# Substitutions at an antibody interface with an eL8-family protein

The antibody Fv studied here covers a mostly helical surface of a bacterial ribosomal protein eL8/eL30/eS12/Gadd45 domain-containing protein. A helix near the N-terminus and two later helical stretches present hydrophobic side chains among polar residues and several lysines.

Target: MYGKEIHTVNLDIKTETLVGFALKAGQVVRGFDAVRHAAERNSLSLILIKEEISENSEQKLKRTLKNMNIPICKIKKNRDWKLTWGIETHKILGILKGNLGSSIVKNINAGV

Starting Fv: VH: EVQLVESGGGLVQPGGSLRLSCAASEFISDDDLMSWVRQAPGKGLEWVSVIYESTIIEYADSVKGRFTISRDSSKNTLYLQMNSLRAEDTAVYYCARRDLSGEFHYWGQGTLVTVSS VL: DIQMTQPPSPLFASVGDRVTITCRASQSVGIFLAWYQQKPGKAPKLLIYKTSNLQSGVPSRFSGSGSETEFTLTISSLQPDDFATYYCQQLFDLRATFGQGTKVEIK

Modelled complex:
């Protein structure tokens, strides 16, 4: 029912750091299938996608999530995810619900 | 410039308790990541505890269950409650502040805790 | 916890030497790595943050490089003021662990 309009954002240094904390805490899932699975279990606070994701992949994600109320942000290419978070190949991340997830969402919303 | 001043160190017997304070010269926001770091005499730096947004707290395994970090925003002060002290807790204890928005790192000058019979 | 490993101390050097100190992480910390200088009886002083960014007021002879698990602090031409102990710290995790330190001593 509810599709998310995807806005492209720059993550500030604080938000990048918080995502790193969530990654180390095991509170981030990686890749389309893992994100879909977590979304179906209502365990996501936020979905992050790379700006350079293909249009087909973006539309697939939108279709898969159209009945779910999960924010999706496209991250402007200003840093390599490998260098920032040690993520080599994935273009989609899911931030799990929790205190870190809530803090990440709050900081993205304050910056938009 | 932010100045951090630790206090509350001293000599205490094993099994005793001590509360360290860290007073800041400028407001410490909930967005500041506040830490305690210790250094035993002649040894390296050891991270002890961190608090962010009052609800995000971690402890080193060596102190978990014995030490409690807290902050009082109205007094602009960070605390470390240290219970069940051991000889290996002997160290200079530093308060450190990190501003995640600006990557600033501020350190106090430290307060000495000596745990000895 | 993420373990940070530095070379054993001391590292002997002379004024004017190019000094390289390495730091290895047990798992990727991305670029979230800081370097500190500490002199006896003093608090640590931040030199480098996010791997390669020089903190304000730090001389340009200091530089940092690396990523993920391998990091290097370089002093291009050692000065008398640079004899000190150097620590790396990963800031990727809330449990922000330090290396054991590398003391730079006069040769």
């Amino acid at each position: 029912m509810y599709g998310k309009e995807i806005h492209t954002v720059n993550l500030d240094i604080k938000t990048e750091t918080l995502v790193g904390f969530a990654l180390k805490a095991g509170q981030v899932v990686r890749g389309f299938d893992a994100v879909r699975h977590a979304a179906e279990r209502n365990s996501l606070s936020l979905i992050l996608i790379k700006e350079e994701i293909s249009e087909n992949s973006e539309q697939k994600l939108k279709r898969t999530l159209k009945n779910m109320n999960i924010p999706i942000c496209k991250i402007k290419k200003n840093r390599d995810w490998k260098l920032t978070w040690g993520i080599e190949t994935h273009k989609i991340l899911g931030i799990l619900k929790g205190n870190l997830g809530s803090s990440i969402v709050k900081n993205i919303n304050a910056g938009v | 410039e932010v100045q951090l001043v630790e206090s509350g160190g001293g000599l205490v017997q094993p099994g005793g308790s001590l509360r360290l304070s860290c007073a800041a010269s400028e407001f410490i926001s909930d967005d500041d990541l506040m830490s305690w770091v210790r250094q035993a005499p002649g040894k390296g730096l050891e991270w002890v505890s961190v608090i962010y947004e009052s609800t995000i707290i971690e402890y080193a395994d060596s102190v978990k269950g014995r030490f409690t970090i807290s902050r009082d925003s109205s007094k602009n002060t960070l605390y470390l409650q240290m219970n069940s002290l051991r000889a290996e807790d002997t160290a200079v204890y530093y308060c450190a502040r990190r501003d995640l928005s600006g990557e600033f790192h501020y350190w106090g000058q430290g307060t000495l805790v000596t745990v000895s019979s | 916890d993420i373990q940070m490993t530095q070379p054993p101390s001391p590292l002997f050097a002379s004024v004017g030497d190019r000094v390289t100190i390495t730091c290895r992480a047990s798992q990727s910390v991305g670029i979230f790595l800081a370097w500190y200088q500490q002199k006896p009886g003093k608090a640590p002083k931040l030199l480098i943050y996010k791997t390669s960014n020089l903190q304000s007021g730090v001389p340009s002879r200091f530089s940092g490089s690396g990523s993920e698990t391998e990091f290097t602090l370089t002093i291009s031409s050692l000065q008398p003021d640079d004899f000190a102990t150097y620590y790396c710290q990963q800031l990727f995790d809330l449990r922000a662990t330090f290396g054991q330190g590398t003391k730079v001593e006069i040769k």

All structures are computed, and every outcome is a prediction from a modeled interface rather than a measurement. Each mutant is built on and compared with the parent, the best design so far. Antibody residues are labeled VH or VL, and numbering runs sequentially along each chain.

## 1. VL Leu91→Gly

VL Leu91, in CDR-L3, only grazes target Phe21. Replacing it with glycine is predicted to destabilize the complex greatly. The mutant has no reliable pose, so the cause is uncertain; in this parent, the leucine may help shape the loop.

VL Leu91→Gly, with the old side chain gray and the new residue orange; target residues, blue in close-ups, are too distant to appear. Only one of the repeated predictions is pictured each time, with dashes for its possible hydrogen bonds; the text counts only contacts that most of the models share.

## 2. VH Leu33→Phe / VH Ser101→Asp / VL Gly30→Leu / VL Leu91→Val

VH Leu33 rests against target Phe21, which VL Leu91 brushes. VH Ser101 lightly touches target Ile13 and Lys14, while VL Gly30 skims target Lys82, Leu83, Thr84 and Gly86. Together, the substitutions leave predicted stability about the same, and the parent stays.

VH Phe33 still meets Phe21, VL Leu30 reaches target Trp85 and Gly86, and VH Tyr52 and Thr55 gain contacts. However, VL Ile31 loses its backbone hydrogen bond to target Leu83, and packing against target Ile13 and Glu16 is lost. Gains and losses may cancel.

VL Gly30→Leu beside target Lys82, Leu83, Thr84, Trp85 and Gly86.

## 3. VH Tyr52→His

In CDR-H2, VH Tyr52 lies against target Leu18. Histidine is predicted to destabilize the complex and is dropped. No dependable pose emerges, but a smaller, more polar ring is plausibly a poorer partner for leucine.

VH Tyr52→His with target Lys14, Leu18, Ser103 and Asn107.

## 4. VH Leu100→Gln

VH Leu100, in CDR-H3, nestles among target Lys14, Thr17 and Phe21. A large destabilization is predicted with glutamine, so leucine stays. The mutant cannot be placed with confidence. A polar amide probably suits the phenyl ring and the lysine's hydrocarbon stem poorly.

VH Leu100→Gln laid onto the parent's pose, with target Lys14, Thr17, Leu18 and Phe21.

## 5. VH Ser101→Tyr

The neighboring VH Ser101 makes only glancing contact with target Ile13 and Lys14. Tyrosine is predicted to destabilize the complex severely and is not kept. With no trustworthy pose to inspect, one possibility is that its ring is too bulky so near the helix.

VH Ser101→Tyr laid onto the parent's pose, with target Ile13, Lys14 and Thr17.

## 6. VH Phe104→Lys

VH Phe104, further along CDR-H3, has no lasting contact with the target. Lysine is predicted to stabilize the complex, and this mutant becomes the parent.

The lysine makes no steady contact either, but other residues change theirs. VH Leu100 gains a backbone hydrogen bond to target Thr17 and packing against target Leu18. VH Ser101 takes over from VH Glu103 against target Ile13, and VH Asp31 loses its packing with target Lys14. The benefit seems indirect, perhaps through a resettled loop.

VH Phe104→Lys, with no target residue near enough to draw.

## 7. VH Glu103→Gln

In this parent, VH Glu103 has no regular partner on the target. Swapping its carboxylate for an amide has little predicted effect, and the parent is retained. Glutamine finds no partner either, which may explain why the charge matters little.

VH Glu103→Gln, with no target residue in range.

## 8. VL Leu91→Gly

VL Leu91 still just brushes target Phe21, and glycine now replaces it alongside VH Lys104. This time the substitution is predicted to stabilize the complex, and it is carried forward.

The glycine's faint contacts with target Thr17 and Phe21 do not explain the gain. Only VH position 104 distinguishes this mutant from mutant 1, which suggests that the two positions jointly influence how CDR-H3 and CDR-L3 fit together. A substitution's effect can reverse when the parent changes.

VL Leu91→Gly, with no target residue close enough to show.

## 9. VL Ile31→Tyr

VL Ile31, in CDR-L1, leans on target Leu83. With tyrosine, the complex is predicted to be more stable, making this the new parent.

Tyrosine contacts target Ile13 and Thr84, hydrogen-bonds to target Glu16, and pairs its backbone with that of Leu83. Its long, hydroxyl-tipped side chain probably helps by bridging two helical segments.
------
Take the listing above and repeat exactly the lines from the one containing "## 7. VH Glu103→Gln" through the one containing "## 9. VL Ile31→Tyr", both included.

ANSWER
## 7. VH Glu103→Gln

In this parent, VH Glu103 has no regular partner on the target. Swapping its carboxylate for an amide has little predicted effect, and the parent is retained. Glutamine finds no partner either, which may explain why the charge matters little.

VH Glu103→Gln, with no target residue in range.

## 8. VL Leu91→Gly

VL Leu91 still just brushes target Phe21, and glycine now replaces it alongside VH Lys104. This time the substitution is predicted to stabilize the complex, and it is carried forward.

The glycine's faint contacts with target Thr17 and Phe21 do not explain the gain. Only VH position 104 distinguishes this mutant from mutant 1, which suggests that the two positions jointly influence how CDR-H3 and CDR-L3 fit together. A substitution's effect can reverse when the parent changes.

VL Leu91→Gly, with no target residue close enough to show.

## 9. VL Ile31→Tyr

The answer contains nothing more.